Ya es tarde para modificar la agenda; los contragolpes en términos de confianza, los riesgos de volver a tocar las fanfarrias de una derecha extrema siempre proclive al nacionalismo, serían ahora demasiado elevados. Así no habría sido, hay que decir, si la decisión de aplazar las fechas de Maastricht se hubiera tomado a tiempo; un par de años atrás, por ejemplo. Pero ahora, cuando Europa se encuentra casi del otro lado del río no se puede volver hacia el centro de la corriente. Mejor hubiera sido que la moneda única se hubiera consolidado en un ambiente de mayor consenso social. En la historia, evidentemente, nadie es dueño de todo el tablero.
Una cosa necesita aclararse. Europa no es solamente una idea de profundas raíces históricas y culturales, ha sido, en la segunda mitad de este siglo, el paradigma rector de la ausencia de guerras nacionales desastrosas y de un crecimiento económico que ha beneficiado a todos, o casi, los ciudadanos europeos. Defender la construcción de una Europa unida en la diversidad es defender una idea de futuro posible, pero también el bienestar de hoy, no obstante sus graves desigualdades.
La construcción de Europa es una de las formas mundiales de construcción de nuevos espacios de cooperación y entendimiento entre países cercanos.

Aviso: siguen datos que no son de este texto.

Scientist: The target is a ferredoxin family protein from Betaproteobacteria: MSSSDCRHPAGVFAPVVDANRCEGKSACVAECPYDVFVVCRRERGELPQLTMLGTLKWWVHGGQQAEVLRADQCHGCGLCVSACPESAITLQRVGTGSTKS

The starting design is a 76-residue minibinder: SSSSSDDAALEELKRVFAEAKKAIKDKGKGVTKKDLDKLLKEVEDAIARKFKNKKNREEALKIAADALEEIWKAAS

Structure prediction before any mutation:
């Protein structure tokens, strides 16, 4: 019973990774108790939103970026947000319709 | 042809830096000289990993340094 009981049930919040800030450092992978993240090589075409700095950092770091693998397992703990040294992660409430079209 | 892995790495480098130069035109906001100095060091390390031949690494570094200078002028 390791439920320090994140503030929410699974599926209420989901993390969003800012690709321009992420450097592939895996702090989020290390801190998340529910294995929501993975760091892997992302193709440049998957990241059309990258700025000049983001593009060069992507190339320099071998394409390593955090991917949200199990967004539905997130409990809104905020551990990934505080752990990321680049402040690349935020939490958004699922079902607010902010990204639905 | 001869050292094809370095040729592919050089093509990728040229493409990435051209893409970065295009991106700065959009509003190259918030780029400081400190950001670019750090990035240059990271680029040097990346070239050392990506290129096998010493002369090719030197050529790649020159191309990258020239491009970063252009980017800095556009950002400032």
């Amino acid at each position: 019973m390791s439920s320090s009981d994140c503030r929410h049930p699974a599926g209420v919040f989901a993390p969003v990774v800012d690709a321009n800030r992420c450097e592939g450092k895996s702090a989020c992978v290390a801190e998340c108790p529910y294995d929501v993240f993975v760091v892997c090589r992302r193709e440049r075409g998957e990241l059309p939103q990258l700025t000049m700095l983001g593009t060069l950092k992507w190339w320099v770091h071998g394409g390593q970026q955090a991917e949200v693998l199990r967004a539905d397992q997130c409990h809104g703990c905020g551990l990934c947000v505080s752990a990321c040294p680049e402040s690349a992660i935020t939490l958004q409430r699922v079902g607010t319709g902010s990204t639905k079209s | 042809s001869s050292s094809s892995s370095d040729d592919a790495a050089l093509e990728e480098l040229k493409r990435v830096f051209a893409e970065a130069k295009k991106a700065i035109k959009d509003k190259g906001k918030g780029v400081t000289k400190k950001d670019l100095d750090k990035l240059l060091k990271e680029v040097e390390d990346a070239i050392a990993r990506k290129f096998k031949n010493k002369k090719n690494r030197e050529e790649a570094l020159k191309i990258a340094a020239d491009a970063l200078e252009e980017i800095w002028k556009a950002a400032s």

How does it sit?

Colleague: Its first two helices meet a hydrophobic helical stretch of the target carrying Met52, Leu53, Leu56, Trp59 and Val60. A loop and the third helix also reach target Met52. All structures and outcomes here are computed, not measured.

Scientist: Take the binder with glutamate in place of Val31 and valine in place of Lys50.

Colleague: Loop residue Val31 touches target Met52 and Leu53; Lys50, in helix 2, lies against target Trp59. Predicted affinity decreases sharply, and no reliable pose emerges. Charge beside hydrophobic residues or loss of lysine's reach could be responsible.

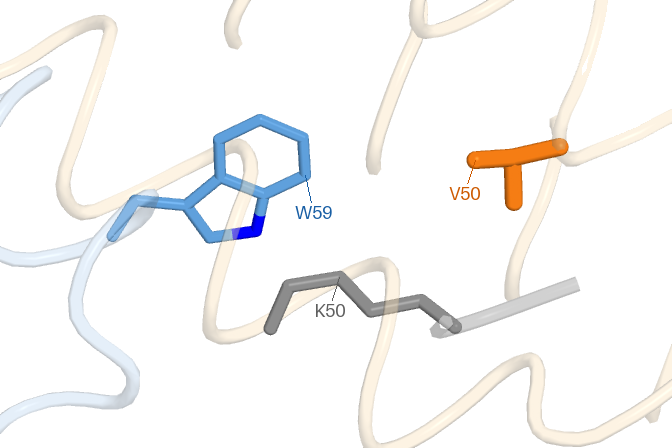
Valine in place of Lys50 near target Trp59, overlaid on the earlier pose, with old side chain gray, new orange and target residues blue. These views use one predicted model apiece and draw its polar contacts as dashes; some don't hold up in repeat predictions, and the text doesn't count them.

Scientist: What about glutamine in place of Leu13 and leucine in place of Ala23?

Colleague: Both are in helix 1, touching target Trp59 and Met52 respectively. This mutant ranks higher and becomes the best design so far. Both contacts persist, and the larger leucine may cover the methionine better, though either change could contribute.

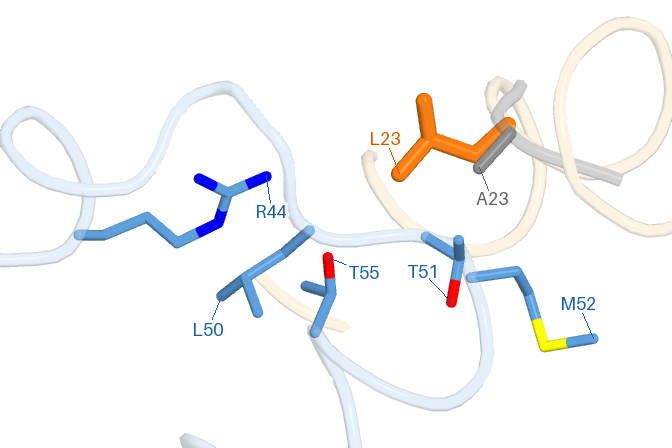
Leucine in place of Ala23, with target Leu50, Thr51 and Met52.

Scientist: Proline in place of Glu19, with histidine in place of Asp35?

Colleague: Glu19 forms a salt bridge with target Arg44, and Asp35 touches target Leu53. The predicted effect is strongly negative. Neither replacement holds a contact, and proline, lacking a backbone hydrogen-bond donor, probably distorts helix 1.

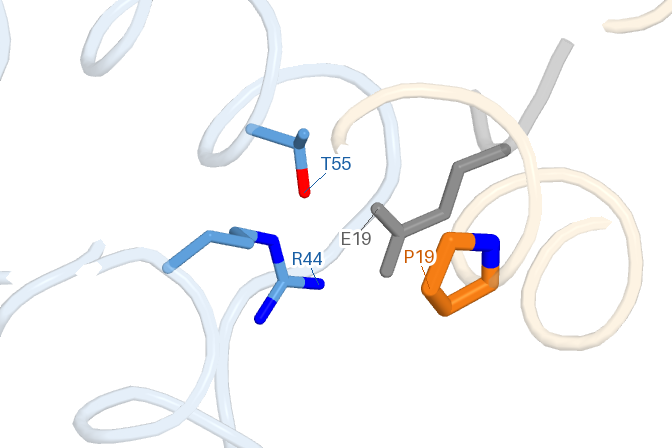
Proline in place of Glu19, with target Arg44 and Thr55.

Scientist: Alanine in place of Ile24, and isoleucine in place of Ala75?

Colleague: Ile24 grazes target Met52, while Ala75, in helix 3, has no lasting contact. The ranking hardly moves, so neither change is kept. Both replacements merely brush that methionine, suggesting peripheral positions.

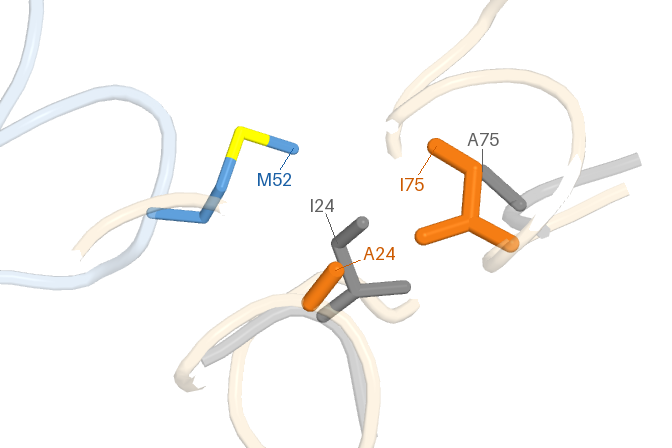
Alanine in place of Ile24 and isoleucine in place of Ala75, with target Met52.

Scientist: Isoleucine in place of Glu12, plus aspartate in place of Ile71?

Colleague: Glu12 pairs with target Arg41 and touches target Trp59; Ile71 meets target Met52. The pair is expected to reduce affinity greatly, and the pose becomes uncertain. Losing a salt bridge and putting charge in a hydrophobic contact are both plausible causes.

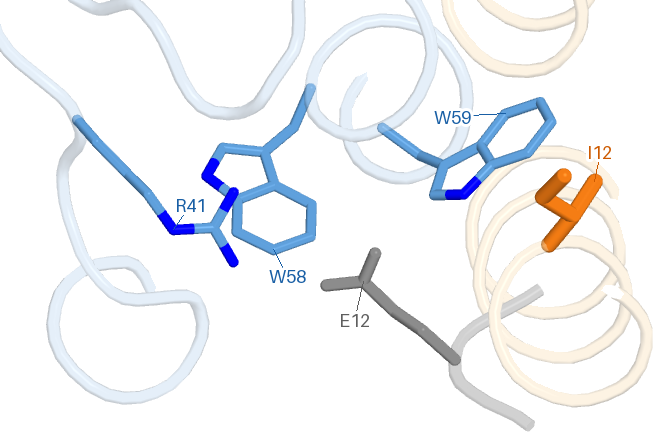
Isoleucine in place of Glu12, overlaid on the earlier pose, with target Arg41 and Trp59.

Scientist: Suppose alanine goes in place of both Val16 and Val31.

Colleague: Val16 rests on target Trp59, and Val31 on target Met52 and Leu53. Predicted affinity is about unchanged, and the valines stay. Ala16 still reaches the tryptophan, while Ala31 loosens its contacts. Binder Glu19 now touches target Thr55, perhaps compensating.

Proceso de regionalización de la economía mundial, dicen algunos. Y los éxitos están ahí, aún en medio de dificultades que permanecen grandes. En una década, los cuatro países miembros del Mercosur han incrementado sus intercambios recíprocos en una cantidad que no tiene antecedentes históricos. E, inevitablemente, la mayor complementariedad económica exige ahora coordinación de decisiones de las cuales las sociedades no pueden ser excluidas.
Algo similar encontramos en el otro extremo de la geografía: un Tratado de Libre Comercio de América del Norte que, no obstante la combinación de desgracias y tropezones económicos, ha llevado a México, en pocos años, a convertirse en forma estable en el principal exportador latinoamericano. Algo va en la dirección correcta. Por suerte, porque varias otras cosas no van en el mismo sentido.

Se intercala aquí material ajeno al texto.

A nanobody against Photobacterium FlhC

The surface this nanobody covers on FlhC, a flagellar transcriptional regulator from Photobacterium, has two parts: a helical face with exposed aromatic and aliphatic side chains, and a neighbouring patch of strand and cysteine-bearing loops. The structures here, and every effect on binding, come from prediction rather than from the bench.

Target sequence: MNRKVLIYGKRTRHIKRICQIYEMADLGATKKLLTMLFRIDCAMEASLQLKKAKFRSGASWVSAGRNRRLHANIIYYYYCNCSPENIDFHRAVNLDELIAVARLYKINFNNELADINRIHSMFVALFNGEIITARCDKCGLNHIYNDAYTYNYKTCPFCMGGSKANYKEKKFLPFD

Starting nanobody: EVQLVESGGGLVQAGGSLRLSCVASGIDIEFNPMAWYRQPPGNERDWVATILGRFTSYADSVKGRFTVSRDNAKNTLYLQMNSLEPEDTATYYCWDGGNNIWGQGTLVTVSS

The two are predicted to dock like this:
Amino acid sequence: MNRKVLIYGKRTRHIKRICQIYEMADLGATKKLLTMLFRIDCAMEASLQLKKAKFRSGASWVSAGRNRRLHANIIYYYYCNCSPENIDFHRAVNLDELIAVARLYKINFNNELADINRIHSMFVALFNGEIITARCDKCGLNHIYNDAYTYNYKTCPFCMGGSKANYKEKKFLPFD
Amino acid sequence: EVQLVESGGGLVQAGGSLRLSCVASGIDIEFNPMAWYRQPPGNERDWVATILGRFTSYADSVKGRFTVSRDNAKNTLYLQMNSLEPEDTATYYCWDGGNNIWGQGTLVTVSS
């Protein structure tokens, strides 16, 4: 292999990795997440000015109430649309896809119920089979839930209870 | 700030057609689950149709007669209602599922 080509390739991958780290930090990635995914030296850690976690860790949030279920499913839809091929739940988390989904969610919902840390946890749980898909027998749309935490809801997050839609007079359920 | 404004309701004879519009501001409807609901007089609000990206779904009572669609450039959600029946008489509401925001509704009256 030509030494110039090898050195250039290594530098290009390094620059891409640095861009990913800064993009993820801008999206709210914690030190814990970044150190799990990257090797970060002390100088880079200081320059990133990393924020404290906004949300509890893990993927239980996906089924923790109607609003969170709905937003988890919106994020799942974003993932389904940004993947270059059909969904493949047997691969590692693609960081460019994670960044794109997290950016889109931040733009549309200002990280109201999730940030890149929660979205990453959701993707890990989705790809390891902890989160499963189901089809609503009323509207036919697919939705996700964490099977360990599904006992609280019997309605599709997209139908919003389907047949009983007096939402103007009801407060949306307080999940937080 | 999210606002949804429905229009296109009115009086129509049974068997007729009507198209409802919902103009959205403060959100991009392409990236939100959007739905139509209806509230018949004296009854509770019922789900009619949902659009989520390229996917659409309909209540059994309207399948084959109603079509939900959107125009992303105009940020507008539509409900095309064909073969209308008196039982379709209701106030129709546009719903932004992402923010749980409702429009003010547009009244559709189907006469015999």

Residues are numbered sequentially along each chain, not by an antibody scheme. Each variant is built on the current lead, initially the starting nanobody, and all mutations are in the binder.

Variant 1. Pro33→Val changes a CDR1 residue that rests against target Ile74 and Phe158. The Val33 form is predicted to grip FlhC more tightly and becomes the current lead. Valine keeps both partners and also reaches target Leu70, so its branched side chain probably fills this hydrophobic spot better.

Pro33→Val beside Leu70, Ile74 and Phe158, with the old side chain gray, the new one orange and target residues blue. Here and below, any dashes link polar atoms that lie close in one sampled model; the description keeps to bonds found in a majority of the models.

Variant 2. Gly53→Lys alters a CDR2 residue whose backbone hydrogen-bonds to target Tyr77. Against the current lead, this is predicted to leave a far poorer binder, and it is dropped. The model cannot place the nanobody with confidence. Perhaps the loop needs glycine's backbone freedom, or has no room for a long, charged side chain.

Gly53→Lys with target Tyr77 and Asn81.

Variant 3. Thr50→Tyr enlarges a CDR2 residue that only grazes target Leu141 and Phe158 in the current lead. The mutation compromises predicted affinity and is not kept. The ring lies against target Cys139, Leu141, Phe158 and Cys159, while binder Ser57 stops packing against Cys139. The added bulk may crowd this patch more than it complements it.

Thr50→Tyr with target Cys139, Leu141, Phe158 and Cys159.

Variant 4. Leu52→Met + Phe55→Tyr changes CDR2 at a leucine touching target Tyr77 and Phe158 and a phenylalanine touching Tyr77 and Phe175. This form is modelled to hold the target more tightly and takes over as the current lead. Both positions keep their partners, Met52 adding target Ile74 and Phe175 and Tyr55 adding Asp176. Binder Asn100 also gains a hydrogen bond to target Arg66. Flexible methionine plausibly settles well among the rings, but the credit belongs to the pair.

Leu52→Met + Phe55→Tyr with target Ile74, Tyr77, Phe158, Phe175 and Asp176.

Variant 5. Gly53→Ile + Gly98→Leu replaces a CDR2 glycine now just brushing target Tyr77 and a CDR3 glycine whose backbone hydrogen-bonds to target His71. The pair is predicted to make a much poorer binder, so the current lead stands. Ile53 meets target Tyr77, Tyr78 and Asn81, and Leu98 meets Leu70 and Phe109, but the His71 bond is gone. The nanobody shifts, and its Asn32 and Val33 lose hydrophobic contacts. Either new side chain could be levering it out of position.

Hagamos un listado brutalmente simple de las bombas que permanecen activas en el camino de la integración regional. En Europa: la insuficiente atención a los temas del desempleo y el nacionalismo de derechas extremas que incrementan su caudal electoral. En el Mercosur: la proclividad recurrente al presidencialismo carismático y la impotencia mostrada hasta aquí para conciliar crecimiento económico con integración social. En el TLC: el caracter errático de un crecimiento económico mexicano que aún no encuentra cimientos sólidos de largo plazo y la vacilante capacidad de Estados Unidos para evaluar, con la mirada puesta en el futuro, la combinación de beneficios y costos del TLC, evitando tentaciones de decisionismo imperial.
La regionalización económica de estos años es quizás la mejor propuesta de organización futura del mundo después del fin de la edad del bipolarismo. Una propuesta que las izquierdas no pueden dejar en manos de tecnócratas o de políticos (conservadores o no) de bajo vuelo. No obstante sus dudas y cautelas, la decisión de los socialistas europeos de sostener el objetivo de la moneda única es una señal en el sentido correcto. Para Europa y para otras regiones del mundo que intentan convertir los mayores intercambios comerciales en una apuesta de cooperación y solidaridad regionales.